Signe du chemin parcouru, en 1979, le Code de la route interdisait aux cyclistes de se lever de la selle, même dans une côte. Autre gain notable, l’accès à la Rive-Sud. «Jusqu’à la fin des années 1970, les vélos ne pouvaient même pas traverser les ponts et ils étaient interdits dans le métro», souligne Mme Lareau. Aujourd’hui, un groupe de cycliste milite plutôt pour que la piste du pont Jacques-Cartier soit déneigée l’hiver.
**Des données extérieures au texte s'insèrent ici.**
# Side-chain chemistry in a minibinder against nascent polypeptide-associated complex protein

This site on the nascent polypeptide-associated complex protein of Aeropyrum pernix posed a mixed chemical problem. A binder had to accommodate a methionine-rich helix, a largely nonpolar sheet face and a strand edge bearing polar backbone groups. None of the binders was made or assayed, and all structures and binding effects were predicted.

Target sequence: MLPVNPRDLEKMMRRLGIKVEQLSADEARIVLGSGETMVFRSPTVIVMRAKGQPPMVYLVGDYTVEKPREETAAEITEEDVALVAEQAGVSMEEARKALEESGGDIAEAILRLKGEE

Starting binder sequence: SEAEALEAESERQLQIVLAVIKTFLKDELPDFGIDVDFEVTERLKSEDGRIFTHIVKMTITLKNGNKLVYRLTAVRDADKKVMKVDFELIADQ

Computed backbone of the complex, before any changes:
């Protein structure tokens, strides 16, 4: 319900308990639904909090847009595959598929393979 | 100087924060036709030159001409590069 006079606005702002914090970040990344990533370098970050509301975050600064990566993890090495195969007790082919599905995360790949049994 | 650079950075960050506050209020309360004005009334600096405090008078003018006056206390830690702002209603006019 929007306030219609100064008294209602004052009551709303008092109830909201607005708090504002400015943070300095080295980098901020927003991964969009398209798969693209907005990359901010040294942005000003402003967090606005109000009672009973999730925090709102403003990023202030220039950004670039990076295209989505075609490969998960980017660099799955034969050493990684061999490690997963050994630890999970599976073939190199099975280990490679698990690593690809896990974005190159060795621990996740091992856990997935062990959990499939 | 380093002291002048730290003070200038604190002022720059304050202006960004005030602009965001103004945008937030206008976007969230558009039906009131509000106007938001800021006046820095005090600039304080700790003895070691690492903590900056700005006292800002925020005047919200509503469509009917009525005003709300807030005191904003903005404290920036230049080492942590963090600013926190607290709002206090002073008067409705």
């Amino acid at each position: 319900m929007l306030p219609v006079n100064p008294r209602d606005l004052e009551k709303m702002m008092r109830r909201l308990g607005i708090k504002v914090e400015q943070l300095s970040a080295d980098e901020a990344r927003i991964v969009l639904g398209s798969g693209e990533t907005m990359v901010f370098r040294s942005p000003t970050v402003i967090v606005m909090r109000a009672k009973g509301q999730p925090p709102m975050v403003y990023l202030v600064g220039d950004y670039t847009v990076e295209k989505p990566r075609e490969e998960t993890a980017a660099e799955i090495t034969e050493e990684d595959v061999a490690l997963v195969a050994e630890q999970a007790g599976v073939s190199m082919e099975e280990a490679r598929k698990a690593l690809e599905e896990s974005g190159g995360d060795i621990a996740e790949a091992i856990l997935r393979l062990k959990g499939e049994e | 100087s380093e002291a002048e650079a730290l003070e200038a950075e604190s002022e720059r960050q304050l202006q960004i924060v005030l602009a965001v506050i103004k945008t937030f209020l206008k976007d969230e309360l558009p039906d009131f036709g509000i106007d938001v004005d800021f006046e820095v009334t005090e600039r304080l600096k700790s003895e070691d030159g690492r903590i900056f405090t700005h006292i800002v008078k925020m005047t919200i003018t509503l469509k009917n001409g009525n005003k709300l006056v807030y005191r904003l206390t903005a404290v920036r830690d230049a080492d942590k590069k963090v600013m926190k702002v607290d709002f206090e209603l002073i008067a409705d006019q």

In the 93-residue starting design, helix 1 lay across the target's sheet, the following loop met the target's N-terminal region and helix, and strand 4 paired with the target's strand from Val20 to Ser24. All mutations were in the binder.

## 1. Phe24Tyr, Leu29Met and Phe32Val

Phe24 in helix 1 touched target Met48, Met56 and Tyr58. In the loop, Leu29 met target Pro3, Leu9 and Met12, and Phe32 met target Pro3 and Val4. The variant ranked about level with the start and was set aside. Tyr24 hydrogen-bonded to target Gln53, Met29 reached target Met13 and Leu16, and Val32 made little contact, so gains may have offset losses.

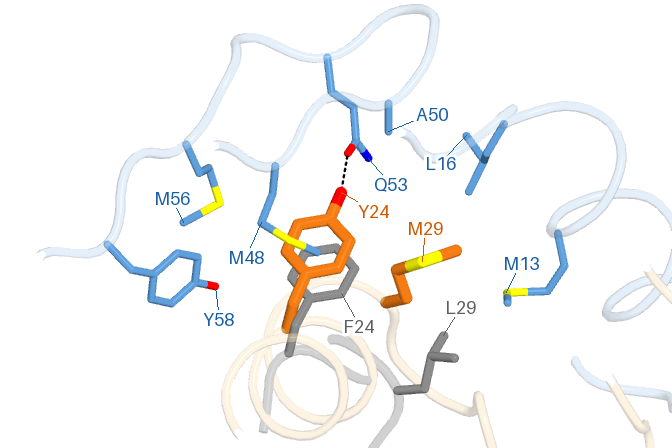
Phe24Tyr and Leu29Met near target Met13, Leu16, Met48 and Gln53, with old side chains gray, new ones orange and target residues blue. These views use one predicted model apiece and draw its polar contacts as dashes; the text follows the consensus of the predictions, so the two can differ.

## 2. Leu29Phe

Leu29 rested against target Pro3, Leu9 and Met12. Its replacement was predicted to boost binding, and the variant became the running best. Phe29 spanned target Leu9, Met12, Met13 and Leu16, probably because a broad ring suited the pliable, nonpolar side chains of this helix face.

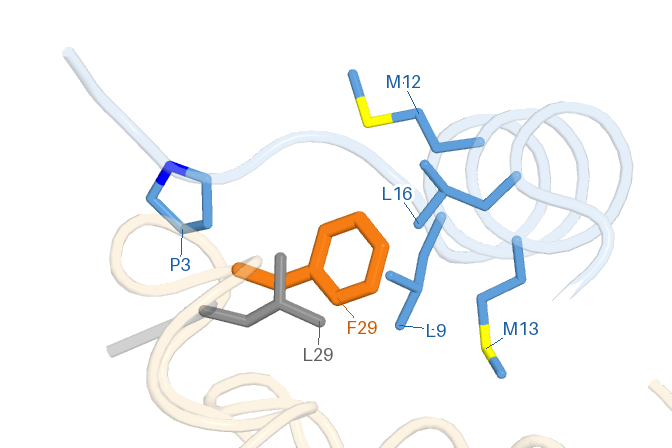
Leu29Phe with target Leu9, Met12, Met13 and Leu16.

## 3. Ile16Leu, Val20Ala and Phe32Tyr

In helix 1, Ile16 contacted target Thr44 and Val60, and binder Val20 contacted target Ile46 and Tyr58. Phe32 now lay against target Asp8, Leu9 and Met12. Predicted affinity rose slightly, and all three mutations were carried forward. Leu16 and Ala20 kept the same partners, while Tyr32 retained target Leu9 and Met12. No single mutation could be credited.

Les adeptes du vélo réclament aussi la permission d’effectuer un arrêt Idaho aux intersections.
Selon l’enquête Origine-Destination de 2013, 4,5% des habitants des quartiers centraux utilisent le vélo pour aller travailler, mais le bassin potentiel d’utilisateurs pourrait être de 22%, selon la Chaire de mobilité de Polytechnique Montréal, notamment parce qu’ils habitent à moins de 5km de leur lieu de travail.
4. Succès et échecs
Parmi les grands succès montréalais, Suzanne Lareau cite spontanément le réaménagement de l’échangeur Parc-Pins et l’ajout de voies cyclables en contresens, tels que celui de la rue Laurier qui coûtent peu cher tout en favorisant les déplacement à vélo.
La construction de terre-pleins, avec de petites ouvertures permettant aux cyclistes de circuler, a aussi été évoquée, de même que les sas cyclistes, qui donnent quelques mètres d’avance aux cyclistes aux intersections.
«Même si j’étais sceptique au début, la voie réservée sur la rue St-Denis à l’heure de pointe du matin pourrait être un succès si la police interdisait vraiment aux autos de se stationner même temporairement», indique Mme Lareau. Parmi les échecs, elle mentionne spontanément la piste cyclable de la rue McGill qui est fréquemment obstruée par des camions de circulation et, plus globalement, le réseau cyclable du centre-ville, au sud de la piste cyclable du boulevard de Maisonneuve. Notons que cette entrevue a été effectuée bien avant le décès du cycliste Clément Ouimet sur la voie Camillien Houde.